• Required action: In the entries below, begin at the line with "The L56Q variant, set" and stop after the line with "## Trial 4: I99K"; output those lines exactly and omit the pictures.

--- Exercise materials ---

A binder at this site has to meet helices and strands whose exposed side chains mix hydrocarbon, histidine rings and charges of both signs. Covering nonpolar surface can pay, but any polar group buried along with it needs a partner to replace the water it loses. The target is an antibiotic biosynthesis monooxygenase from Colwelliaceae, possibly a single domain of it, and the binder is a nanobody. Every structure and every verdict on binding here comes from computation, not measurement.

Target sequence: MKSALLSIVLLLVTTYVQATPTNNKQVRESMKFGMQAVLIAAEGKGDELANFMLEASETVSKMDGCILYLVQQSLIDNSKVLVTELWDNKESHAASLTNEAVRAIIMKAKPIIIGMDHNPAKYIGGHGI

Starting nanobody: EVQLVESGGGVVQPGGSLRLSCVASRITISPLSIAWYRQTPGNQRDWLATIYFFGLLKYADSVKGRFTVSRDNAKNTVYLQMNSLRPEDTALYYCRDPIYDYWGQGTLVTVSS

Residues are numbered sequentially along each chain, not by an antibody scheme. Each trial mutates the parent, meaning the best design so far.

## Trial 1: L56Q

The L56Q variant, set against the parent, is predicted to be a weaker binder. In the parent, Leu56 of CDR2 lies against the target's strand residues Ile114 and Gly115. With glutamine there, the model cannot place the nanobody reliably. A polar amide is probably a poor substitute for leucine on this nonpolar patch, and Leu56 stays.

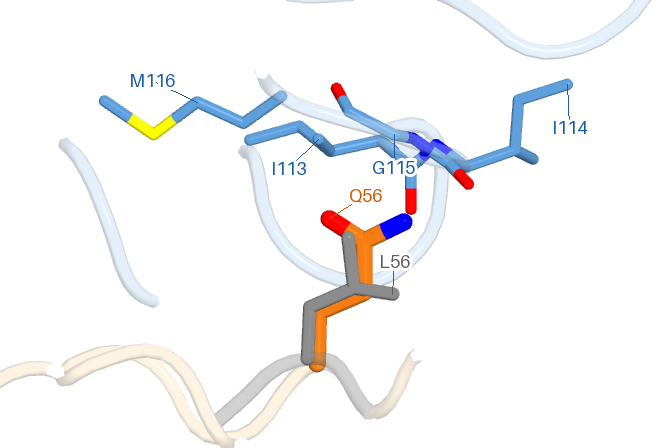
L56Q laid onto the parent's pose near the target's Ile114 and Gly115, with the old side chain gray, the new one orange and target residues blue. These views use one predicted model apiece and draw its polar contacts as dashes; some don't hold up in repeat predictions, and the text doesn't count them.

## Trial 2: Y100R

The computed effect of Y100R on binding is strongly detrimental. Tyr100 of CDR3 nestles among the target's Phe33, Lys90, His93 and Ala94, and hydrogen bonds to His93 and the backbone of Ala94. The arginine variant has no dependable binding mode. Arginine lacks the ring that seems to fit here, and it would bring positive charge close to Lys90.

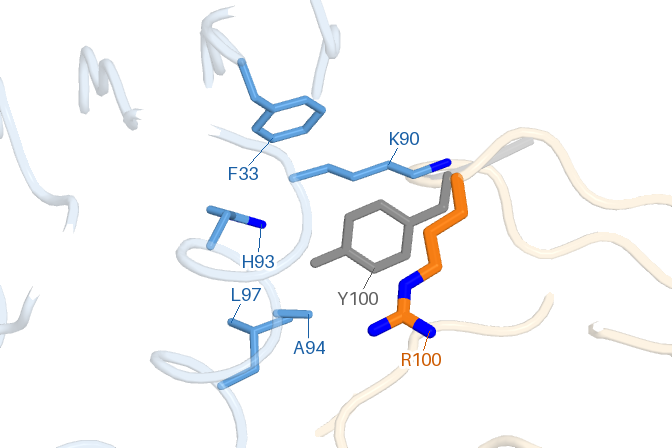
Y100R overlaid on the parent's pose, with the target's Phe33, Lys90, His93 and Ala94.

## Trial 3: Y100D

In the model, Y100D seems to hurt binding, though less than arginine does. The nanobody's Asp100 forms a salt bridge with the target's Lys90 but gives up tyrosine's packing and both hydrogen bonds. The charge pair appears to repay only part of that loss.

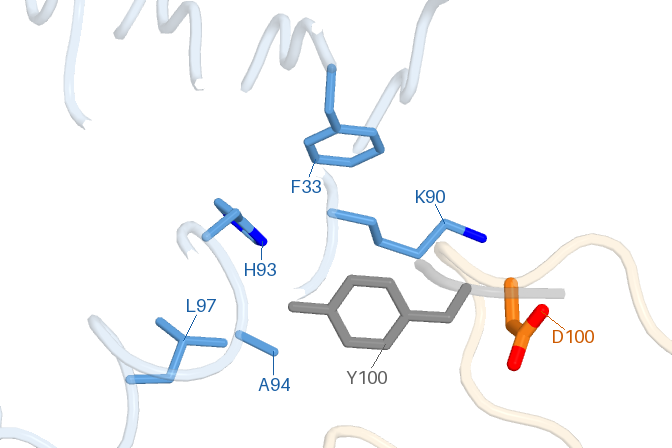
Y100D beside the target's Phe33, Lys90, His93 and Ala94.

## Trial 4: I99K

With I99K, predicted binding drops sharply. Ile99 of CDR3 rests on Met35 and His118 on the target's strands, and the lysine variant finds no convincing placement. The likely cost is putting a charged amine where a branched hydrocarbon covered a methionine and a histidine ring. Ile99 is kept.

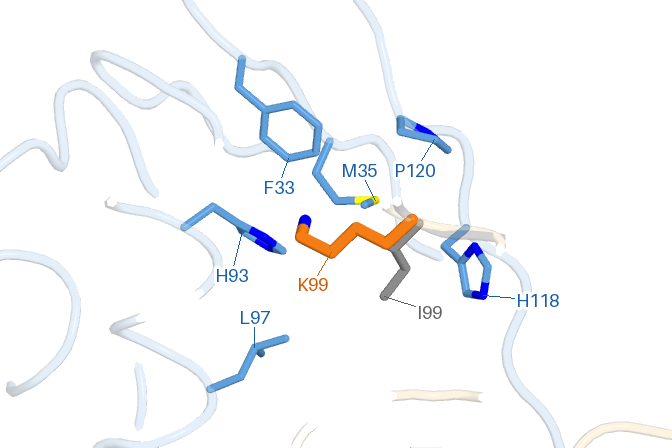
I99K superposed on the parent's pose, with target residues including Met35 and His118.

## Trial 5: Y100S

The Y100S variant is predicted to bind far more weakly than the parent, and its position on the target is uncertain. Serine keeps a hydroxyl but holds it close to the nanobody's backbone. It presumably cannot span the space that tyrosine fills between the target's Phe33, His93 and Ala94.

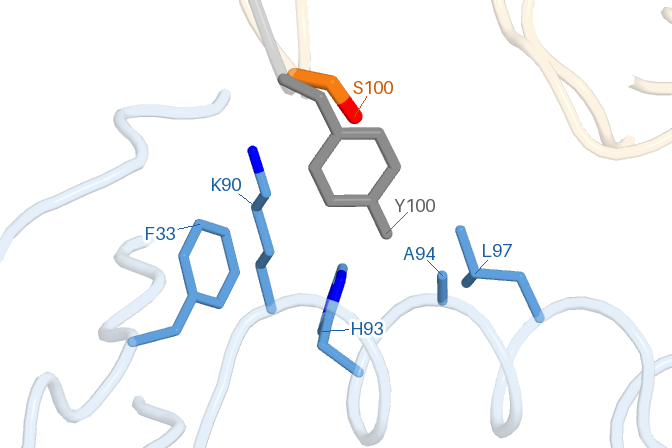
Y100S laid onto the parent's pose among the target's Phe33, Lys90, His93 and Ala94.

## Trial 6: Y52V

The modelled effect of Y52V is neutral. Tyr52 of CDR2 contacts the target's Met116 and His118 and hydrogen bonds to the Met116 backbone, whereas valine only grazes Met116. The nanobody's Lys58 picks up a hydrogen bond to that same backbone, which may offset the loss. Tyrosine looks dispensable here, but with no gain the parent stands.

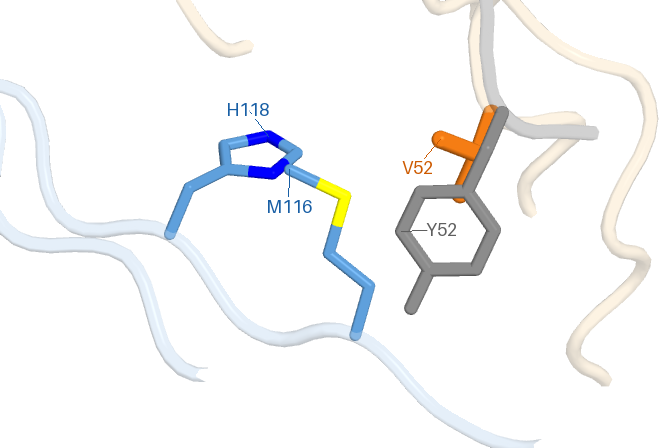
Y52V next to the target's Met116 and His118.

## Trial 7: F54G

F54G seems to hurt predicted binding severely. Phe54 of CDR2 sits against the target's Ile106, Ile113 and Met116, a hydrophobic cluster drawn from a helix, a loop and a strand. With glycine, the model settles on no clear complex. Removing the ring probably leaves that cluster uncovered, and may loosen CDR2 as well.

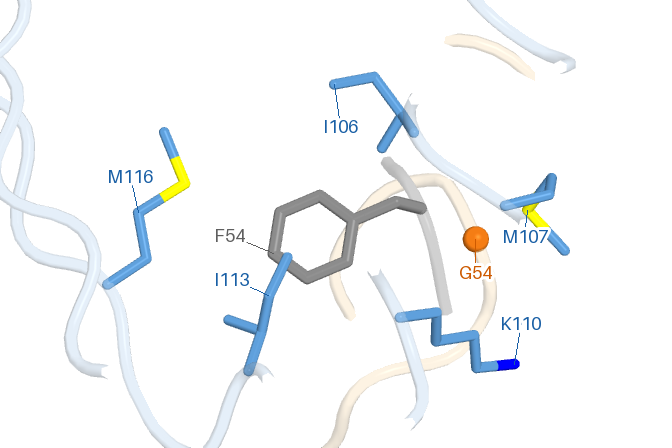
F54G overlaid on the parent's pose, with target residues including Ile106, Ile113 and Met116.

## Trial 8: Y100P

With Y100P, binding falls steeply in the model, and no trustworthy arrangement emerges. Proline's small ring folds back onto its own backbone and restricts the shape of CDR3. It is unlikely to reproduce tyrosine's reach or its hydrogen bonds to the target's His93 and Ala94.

---

• Output below:
The L56Q variant, set against the parent, is predicted to be a weaker binder. In the parent, Leu56 of CDR2 lies against the target's strand residues Ile114 and Gly115. With glutamine there, the model cannot place the nanobody reliably. A polar amide is probably a poor substitute for leucine on this nonpolar patch, and Leu56 stays.

L56Q laid onto the parent's pose near the target's Ile114 and Gly115, with the old side chain gray, the new one orange and target residues blue. These views use one predicted model apiece and draw its polar contacts as dashes; some don't hold up in repeat predictions, and the text doesn't count them.

## Trial 2: Y100R

The computed effect of Y100R on binding is strongly detrimental. Tyr100 of CDR3 nestles among the target's Phe33, Lys90, His93 and Ala94, and hydrogen bonds to His93 and the backbone of Ala94. The arginine variant has no dependable binding mode. Arginine lacks the ring that seems to fit here, and it would bring positive charge close to Lys90.

Y100R overlaid on the parent's pose, with the target's Phe33, Lys90, His93 and Ala94.

## Trial 3: Y100D

In the model, Y100D seems to hurt binding, though less than arginine does. The nanobody's Asp100 forms a salt bridge with the target's Lys90 but gives up tyrosine's packing and both hydrogen bonds. The charge pair appears to repay only part of that loss.

Y100D beside the target's Phe33, Lys90, His93 and Ala94.

## Trial 4: I99K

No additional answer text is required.